Auditing outlier-handler aggressiveness; very high counts may indicate threshold mis-calibration.

References

  • macroforecast design Part 4: ‘diagnostic layers default-off; non-blocking; produce JSON + matplotlib views attached to manifest.diagnostics/.’

Related options: n_imputed_per_series, n_truncated_obs, multi

Last reviewed 2026-05-05 by macroforecast author.

n_truncated_obs – operational

Count of observations dropped by L2.E frame-edge handling.

L2.5.D cleaning effect view n_truncated_obs.

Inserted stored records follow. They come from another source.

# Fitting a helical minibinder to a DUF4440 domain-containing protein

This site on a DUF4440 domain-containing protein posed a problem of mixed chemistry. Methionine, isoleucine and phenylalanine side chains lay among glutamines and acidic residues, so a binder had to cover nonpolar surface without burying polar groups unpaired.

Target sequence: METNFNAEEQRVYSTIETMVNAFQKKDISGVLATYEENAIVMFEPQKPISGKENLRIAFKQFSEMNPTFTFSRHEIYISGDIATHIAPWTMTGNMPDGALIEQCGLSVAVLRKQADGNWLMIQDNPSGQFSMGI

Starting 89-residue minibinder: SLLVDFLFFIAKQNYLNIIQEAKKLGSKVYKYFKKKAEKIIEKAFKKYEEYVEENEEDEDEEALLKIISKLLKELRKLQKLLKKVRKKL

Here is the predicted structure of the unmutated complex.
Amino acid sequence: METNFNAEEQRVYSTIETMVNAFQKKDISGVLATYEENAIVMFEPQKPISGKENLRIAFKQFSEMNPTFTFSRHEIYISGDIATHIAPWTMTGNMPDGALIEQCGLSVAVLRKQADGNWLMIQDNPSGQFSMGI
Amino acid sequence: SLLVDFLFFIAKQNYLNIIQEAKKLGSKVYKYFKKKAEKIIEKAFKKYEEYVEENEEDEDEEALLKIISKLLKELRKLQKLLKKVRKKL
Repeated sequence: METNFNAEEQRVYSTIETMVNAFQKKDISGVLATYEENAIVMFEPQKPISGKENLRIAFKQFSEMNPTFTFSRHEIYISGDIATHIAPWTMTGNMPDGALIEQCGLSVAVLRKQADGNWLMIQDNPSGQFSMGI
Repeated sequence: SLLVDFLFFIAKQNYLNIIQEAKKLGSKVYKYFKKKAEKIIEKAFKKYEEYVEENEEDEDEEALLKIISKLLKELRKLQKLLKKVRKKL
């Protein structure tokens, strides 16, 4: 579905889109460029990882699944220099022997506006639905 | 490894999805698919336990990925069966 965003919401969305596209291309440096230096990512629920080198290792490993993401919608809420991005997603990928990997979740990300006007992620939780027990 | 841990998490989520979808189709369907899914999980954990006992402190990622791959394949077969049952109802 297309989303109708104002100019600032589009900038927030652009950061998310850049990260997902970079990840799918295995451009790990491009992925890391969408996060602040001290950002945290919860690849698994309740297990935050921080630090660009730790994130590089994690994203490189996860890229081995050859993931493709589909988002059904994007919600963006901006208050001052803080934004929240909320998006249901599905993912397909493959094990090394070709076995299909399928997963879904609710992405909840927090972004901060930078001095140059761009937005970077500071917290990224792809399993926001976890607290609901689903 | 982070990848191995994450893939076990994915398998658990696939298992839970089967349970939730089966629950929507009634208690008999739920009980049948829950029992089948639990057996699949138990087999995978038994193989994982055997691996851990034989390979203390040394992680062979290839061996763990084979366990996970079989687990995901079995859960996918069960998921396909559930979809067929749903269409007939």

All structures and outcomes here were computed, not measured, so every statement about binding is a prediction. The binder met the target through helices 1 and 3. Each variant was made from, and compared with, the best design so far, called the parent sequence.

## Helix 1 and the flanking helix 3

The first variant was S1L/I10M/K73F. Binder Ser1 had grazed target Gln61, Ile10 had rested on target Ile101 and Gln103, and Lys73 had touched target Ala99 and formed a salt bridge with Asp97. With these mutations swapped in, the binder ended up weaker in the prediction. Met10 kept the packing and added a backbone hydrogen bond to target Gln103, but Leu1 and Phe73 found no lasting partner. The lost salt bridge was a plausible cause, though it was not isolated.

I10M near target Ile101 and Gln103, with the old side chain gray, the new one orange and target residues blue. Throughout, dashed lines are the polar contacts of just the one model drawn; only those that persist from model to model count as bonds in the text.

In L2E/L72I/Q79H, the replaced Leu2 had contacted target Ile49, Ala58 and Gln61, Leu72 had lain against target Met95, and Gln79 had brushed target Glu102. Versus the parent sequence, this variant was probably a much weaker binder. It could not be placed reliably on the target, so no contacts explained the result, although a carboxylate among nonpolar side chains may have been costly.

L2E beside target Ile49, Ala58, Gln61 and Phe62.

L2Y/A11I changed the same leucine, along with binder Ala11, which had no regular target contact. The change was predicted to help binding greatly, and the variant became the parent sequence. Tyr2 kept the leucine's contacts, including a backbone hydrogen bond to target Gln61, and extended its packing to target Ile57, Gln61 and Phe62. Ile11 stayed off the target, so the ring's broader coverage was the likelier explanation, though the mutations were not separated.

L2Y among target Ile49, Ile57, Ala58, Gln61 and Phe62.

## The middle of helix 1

This option configures the cleaning_summary_view axis on the L2_5_D_cleaning_effect_summary sub-layer of L2.5; output is emitted under manifest.diagnostics/l2_5/L2_5_D_cleaning_effect_summary/ alongside the other selected views.

When to use

Auditing edge truncation effects on the available sample size.

References

  • macroforecast design Part 4: ‘diagnostic layers default-off; non-blocking; produce JSON + matplotlib views attached to manifest.diagnostics/.’

Related options: n_imputed_per_series, n_outliers_flagged, multi

Last reviewed 2026-05-05 by macroforecast author.